這種被巨富奶媽包養的感覺,全程奶滿血,通殺無極限。

這感覺...不可描述。

屈辱中帶點暗爽,暗爽中帶點刺激。

瞧著氣質蘭芝綴月般清新雅致的小師妹一本正經詢問對方,仿佛聯想到屢屢一本正經調戲自己跟大師兄的樣子。

哦,就不是個正經人。

卻愣是氣死個人。

方有容偏過臉,薄唇輕抿,眼角壓著些微莞爾笑意。

好笑。

嗯,她是覺得十分好笑。

被逗樂了。

但又不想讓人知道自己被青丘逗笑了,所以她隻能偏過臉。

雲出岫就直接多了,她翻了個白眼,輕微感慨一句,“真是人才啊。”

荊東門一愣,“你以前仿佛對這位青丘師姐一直...”

不是很有好感。

雲出岫看了他一眼,笑得嫵媚又動人,“今時不同往日,畢竟她這麽有錢。”

荊東門:“...”

你也是很現實了。

一點心理障礙都沒有。

比起無闕之人的心情之複雜,魏蕤等人的心情...可能更接近草泥馬。

可他們不能說,別人也敢問啊。

於是在那短暫的窒息安靜中。

最終還是靖千塵淡淡開了口。

“無闕三位,好氣魄。”

“尤是兩位仙子。”

目光輕飄過方有容,又落在秦魚身上。

“這位仙子,年紀輕輕,修為尚短,卻能壓製魔女魏蕤,好生厲害。”

壓製個錘子。

這是引禍呢?

她的傷可也有他一些功勞,這廝偏要引到無闕身上。

無非是想....

秦魚還未說話,魏蕤就冷笑了下,“靖千塵,你少來禍水東引,端著二兩白皮肉就當自己是聖人了?我魏蕤可不吃你那一套。”

哎呀,這魔女還挺理智。

說罷,魏蕤瞥頭瞧著秦魚,目光陰沉。

秦魚:“閣下真是深明大義,這可不管我的事兒。”

魏蕤皮笑肉不笑。

“我魏蕤記恨一個人可從來不管是否關她屁事,反正,今日我算是記住你們無闕了。”

“尤其是你。”

“元嬰女。

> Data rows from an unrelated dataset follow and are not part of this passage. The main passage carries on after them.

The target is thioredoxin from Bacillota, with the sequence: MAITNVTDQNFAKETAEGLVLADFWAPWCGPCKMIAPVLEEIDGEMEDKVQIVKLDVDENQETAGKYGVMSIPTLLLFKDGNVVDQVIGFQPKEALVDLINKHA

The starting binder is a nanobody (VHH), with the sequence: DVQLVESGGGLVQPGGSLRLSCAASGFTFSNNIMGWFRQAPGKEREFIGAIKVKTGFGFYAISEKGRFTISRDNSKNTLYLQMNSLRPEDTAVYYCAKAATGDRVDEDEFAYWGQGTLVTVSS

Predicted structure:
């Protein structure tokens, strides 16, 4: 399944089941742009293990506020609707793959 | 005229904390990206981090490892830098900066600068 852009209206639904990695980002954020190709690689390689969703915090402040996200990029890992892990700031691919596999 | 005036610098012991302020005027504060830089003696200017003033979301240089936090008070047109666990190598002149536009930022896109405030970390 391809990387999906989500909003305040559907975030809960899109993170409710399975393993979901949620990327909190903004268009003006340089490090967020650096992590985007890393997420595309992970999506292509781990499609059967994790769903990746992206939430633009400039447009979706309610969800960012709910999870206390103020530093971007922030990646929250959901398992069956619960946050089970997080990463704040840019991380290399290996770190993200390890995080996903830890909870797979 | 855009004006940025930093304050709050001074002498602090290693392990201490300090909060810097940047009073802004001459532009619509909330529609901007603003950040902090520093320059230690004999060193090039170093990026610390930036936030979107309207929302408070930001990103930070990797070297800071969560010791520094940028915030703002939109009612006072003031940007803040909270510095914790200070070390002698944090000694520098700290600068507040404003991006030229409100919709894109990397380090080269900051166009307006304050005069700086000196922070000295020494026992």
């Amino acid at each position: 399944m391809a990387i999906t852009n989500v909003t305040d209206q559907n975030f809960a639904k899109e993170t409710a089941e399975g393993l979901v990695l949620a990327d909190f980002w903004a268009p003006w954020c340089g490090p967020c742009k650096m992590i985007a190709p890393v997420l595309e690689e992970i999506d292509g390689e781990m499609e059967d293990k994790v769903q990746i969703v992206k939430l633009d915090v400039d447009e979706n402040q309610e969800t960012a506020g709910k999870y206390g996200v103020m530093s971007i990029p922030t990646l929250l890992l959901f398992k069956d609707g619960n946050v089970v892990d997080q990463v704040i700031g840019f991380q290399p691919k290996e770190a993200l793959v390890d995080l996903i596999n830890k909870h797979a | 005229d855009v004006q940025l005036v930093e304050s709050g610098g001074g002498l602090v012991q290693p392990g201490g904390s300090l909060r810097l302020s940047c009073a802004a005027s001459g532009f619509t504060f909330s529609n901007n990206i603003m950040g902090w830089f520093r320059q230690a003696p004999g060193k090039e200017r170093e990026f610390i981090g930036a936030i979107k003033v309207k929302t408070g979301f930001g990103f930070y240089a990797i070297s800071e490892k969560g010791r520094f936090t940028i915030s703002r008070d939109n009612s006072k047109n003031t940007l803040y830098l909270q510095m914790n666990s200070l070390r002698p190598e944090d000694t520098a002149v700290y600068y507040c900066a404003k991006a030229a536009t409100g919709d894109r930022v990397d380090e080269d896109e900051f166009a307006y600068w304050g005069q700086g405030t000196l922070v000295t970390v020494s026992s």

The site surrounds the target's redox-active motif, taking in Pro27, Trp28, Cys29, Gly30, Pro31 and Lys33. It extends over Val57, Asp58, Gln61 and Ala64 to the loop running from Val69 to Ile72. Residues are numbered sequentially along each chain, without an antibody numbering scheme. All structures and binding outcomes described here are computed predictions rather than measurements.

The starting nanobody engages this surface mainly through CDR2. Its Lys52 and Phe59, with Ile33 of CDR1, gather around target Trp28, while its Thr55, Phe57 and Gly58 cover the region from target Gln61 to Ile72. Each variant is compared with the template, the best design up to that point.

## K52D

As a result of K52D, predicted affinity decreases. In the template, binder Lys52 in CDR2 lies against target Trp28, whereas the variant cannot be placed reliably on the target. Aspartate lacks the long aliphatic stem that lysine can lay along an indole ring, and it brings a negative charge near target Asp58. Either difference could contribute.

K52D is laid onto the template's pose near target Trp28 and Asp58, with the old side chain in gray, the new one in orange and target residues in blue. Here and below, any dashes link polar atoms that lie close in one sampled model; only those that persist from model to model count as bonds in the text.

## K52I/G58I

”

秦魚:“...”

作為土豪陣法狂魔,我特麽不配擁有名字嗎?

這女的夠刻薄的。

秦魚對魏蕤也沒什麽好感,輕飄飄道:“十萬靈石換來一個別致的稱號挺好的,物超所值。”

魏巍冷哼,轉身禦月環飛走。

靖千塵深深看了他們一眼,帶著軒林川也走了。

他們走,就是不願再戰的意思了。

若是今日此時占上風,非現在這般場景,其他別的王國天才或許還饒有興致討論,也還有閑心繼續在忘川之壁上刻下自己的名字。

但現在不一樣了。

氣氛不一樣。

他們用看神經病一樣的眼神看待秦魚他們。

或者說,在看異端。

原則上,他們習慣於接受強者越強,並不接受跟自己同階或者比自己還弱的人逆襲。

潛意識裏他們都想看無闕的笑話,都想痛打落水狗,也更想通過無闕的沒落跟失敗來瓜分一些資源。

然而,本以為早已料定的時局。

變了。

他們不能適應,更不想接受。

所以氣氛很奇怪,奇怪的張力,詭異的眼神。

好像...有些事情還未結束,甚至開了。

這種名為忌憚演變成的敵意。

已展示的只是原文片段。